Currently, various medical equipment has been extensively implemented in all aspects of medical services, including disease diagnosis, patient condition monitoring and rehabilitation. Particularly, the large-scale digital radiology equipment such as Computed Tomography (CT), allowing for clear cross-sectional images of internal organs through X-rays, is of vital importance for medical facilities to treat patients. However, the CT equipment, embedding sophisticated operating systems, is vulnerable to various types of damages during the operation. Anomalies such as abnormal parameters, unstable current, damages of components and system outage, which occur unexpectedly during the equipment operation, have long plagued the hospitals as a problem. The equipment anomalies could result in unexpected delays in patient care, costly maintenance service and even serious patient incidents. In fact, the survey conducted by The Joint Commission (TJC)  shows that the “sentinel events” (i.e., safety accidents such as premature deaths, preventable diseases, severe injuries and disability accidents, the occurrence of which are not primarily related to patients’ illness ) associated with the failure of medical equipment is usually among the top ten reasons of medical accidents each year. It is reported that there were a total of 176 medical equipment-related incidents in the US, accounting for 2.9% of the total number of 6093 activities collected from 8 hospitals during the period 2004–2011 . Therefore, medical facilities including hospitals and healthcare organizations must ensure high-level reliability of medical equipment to guarantee patients’ safety and meet the required operation standards.

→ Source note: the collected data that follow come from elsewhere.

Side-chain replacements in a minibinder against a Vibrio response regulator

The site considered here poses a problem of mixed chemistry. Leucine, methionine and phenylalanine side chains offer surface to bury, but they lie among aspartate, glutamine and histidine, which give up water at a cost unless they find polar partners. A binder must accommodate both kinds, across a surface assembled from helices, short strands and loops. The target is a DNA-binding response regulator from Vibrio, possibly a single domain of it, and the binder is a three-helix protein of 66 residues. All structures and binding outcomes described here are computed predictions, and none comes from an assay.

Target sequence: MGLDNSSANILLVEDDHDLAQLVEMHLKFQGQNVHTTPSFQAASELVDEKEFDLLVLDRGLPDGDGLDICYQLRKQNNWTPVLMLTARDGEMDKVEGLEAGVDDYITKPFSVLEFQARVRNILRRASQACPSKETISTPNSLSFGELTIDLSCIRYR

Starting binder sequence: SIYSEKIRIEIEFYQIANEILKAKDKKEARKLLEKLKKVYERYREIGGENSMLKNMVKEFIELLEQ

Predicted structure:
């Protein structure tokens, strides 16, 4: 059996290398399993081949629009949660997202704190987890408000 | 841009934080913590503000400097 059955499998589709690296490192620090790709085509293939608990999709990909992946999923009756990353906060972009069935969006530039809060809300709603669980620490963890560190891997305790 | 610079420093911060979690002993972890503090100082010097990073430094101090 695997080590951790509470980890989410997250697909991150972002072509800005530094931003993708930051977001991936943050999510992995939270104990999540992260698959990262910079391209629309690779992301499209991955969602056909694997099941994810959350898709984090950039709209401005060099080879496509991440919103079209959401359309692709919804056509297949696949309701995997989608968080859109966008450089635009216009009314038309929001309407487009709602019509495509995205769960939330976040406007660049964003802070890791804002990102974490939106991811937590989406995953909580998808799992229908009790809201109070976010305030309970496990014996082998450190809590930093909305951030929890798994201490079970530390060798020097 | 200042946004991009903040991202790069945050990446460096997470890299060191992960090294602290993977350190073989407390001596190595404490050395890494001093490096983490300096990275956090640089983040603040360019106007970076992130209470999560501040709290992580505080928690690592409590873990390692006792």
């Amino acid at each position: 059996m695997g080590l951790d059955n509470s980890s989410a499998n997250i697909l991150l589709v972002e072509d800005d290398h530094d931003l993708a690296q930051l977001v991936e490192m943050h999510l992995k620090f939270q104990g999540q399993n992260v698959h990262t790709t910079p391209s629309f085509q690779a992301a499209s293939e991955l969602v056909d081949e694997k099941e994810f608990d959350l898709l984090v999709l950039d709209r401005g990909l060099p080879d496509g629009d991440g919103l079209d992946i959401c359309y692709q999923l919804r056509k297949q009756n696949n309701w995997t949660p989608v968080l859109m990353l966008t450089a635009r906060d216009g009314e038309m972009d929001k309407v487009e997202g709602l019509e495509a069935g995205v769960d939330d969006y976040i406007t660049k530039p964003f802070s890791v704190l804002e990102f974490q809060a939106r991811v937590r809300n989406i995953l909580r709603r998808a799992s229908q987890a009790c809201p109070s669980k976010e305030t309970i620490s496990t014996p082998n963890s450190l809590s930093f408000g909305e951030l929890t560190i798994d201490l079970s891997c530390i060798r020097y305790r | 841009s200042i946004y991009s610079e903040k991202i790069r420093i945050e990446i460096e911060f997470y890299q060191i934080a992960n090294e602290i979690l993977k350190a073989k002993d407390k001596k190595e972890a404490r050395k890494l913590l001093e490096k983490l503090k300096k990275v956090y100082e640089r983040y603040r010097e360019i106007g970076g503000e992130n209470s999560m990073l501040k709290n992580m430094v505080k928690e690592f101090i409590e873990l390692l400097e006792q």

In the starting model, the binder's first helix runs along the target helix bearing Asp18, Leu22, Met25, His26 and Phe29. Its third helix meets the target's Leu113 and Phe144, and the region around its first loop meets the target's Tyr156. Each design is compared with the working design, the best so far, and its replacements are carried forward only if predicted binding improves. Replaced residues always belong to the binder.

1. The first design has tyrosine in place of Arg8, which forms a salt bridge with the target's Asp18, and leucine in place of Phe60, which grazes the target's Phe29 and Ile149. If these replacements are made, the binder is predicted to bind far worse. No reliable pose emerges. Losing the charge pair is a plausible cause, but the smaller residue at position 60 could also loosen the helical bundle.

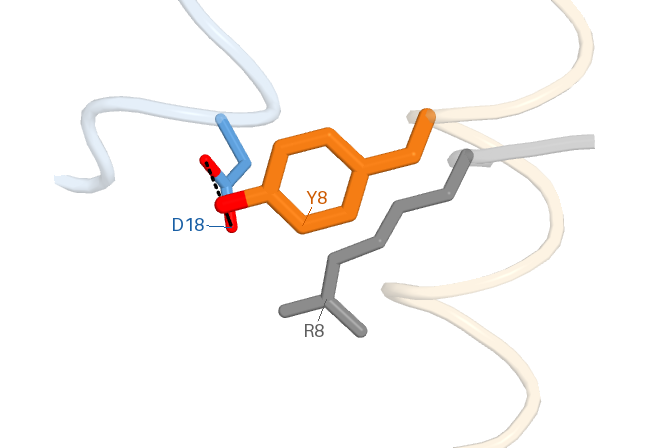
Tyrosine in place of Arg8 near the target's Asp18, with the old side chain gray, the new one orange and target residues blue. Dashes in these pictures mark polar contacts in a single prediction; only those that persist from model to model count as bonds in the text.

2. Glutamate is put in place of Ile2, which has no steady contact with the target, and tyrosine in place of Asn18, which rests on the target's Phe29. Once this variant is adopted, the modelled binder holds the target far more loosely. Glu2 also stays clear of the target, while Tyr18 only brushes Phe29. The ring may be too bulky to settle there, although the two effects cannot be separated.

To date, the maintenance strategies including Corrective Maintenance (CM) , Preventive Maintenance (PM) [5–10] and Predictive Maintenance (PdM) [11–14], etc. have been successfully applied to various fields such as mechanical engineering [15, 16], nuclear engineering , management science [18, 19] etc., which greatly improved the management level of those systems. However, the applications of maintenance models have not been thoroughly addressed on the medical equipment. Generally, most medical facilities perform their equipment maintenance by merely following the manufacturer’s recommendations. The manufacturer establishes maintenance plans about when and how long maintenance will take place, and provides maintenance guidance for each equipment and components. This type of routine maintenance scheduling does improve the reliability and reduce the failure risks of medical equipment to some extent. However, the regular inspection and replacement are inconsistent in most cases and are inefficient to cope with all types of failures, especially for those that are frequent and random .

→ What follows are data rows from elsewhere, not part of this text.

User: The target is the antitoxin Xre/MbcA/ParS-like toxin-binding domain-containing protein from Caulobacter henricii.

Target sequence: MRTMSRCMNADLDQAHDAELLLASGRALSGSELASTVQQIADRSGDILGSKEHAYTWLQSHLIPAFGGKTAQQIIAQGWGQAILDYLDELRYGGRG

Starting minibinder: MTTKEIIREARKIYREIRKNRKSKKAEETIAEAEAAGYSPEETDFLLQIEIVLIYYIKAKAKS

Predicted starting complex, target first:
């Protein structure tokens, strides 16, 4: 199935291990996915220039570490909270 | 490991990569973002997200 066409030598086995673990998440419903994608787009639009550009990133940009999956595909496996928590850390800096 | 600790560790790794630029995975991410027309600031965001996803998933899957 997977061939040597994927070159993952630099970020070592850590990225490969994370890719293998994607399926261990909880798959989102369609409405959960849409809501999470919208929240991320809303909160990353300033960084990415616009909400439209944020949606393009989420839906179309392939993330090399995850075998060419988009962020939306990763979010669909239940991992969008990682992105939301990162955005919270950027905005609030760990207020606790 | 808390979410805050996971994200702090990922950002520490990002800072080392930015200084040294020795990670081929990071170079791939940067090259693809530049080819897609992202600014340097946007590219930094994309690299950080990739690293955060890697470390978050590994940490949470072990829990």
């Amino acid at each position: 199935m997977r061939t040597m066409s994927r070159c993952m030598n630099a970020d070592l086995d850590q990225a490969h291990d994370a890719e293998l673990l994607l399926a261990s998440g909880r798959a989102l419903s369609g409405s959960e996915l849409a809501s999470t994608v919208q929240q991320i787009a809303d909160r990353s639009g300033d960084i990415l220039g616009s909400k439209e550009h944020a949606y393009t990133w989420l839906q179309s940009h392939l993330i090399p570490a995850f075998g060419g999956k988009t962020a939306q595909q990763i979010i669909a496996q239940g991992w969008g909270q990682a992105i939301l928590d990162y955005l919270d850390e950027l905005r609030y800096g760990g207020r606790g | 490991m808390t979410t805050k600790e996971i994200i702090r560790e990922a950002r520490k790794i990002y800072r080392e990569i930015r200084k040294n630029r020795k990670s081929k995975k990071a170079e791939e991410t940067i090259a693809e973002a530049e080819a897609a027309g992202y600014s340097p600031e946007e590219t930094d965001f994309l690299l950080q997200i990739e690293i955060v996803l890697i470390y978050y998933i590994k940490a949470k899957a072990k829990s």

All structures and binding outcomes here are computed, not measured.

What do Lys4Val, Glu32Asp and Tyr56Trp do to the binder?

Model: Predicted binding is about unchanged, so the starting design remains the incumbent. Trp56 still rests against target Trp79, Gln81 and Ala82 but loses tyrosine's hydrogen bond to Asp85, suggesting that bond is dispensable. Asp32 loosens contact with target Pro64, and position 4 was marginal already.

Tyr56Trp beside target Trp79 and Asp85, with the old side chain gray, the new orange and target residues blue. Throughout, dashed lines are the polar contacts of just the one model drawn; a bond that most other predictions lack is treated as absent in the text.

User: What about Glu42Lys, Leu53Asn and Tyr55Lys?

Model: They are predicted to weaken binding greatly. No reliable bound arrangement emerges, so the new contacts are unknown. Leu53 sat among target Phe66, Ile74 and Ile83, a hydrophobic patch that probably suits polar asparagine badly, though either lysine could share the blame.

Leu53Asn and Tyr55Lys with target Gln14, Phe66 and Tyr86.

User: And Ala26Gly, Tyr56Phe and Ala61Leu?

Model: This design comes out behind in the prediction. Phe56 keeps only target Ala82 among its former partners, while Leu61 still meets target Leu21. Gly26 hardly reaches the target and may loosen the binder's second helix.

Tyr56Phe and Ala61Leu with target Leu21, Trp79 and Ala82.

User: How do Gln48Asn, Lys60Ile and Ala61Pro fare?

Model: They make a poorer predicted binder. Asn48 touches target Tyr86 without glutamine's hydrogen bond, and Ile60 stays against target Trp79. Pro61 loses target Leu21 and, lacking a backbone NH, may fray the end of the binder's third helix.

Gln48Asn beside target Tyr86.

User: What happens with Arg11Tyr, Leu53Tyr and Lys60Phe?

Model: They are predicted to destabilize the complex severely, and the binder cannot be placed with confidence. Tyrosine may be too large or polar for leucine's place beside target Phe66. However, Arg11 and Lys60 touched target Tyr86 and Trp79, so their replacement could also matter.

As various monitoring technologies and tools have been developed during the last few decades, it was announced that the combination of preventive maintenance with monitoring data along with data analysis techniques would be the appropriate approach to predict equipment anomalies . The Internet of Things (IoT), which integrates information of machine components through Internet by using modern information technologies, has emerged as a crucial technology to monitor the real-time status of targeted equipment and provide warnings in advance . Particularly, the Internet of Medical Things (IoMT), where health data obtained from wearable devices and sensors to monitor real-time physical conditions , has received extensive attention. Currently, the development of IoMT is still at its early stage and most of the existing IoMT systems are focusing on improving the level of diagnosis that related to human body, rather than the medical equipment . Likewise, it requires data-driven approaches to effectively store, preprocess and analyze the massive amount of log data that generated by IoT [25–27].

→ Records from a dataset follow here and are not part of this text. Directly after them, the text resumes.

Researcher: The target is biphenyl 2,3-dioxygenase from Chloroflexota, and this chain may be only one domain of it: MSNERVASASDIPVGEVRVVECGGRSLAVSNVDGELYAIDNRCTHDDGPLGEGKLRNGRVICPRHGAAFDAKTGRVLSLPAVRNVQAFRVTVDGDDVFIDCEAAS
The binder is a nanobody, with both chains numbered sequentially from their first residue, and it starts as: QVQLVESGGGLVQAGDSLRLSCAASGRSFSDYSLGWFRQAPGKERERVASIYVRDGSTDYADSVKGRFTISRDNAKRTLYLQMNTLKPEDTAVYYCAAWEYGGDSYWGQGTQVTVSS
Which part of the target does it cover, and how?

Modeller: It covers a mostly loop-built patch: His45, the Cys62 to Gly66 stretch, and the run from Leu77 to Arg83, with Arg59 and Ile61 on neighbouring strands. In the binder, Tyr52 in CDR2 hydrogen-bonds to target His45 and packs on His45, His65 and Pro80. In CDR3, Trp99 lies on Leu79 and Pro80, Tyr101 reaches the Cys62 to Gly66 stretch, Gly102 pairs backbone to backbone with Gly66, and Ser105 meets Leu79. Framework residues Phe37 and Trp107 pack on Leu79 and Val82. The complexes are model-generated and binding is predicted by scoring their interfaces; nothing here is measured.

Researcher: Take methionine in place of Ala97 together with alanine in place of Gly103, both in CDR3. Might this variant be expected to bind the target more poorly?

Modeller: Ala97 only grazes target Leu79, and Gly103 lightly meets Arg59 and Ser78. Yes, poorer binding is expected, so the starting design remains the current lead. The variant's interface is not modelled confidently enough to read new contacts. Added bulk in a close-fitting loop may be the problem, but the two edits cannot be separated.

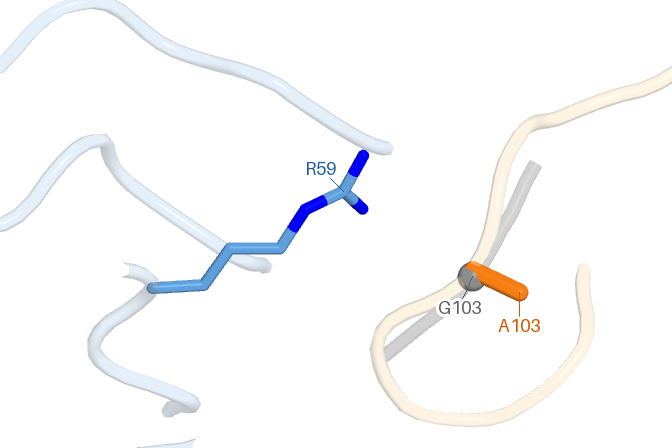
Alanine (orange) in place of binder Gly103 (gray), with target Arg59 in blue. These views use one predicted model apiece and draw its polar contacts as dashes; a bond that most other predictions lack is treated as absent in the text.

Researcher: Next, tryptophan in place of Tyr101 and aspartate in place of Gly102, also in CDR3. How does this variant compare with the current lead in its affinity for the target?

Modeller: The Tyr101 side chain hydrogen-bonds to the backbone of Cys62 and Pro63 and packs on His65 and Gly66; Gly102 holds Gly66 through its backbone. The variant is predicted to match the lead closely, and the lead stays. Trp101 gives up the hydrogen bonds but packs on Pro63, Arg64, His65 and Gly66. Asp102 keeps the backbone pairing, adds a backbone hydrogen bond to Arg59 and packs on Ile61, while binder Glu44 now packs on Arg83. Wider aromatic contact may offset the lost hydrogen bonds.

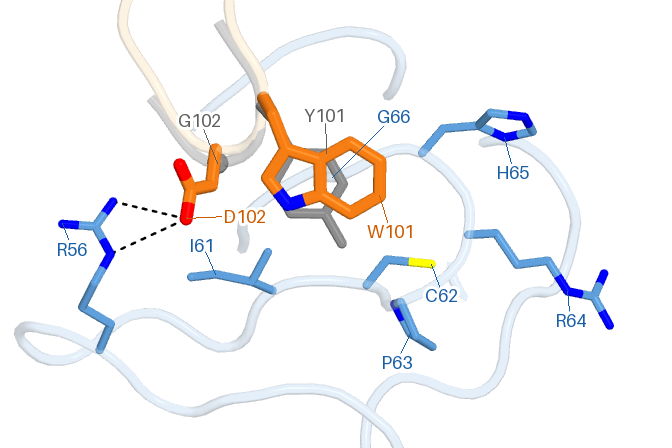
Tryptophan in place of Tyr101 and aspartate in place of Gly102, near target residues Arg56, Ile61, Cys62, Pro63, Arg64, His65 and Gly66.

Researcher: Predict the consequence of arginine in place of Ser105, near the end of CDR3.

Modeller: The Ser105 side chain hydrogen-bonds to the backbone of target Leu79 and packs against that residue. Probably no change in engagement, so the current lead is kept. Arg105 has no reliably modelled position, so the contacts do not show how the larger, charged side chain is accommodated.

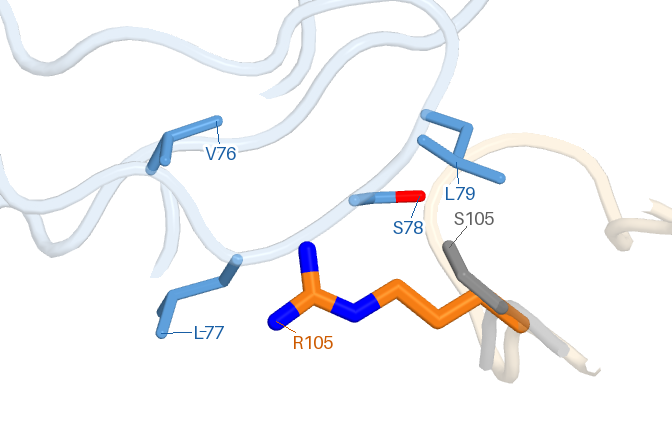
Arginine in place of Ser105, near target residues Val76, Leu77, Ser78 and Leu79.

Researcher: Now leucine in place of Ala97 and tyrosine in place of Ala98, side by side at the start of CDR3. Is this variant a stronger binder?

In this paper, we use machine-learning methods to predict CT anomalies based on the real-time condition data of CT equipment provided by the IoMT in West China Hospital of Sichuan University. In the CT system, parameters related to the condition of CT, such as oil temperature, anode voltage, daily arcing time and daily scan time, etc. are continuously monitored. By comparing different machine-learning models, we finally choose the one with the best prediction performance and improve the accuracy above 70% by adjusting parameters. Our research can significantly minimize the stagnation and losses, and improve the maintenance management. To the best knowledge of the authors, this is the first time that a sophisticated IoMT on large-scale medical equipment is developed and meanwhile, to be applied to investigate the anomaly of the medical equipment. Meanwhile, it is fairly new to combine the state-of-art machine learning models with the advanced monitoring tools in the medical field.
The rest of this paper is organized as follows: section 2 describes a typical CT system and the dataset we obtained from IoMT in the West China Hospital; section 3 demonstrates our research procedure; section 4 shows the results; conclusions are given in Section 5, with some perspectives and discussions on the future development.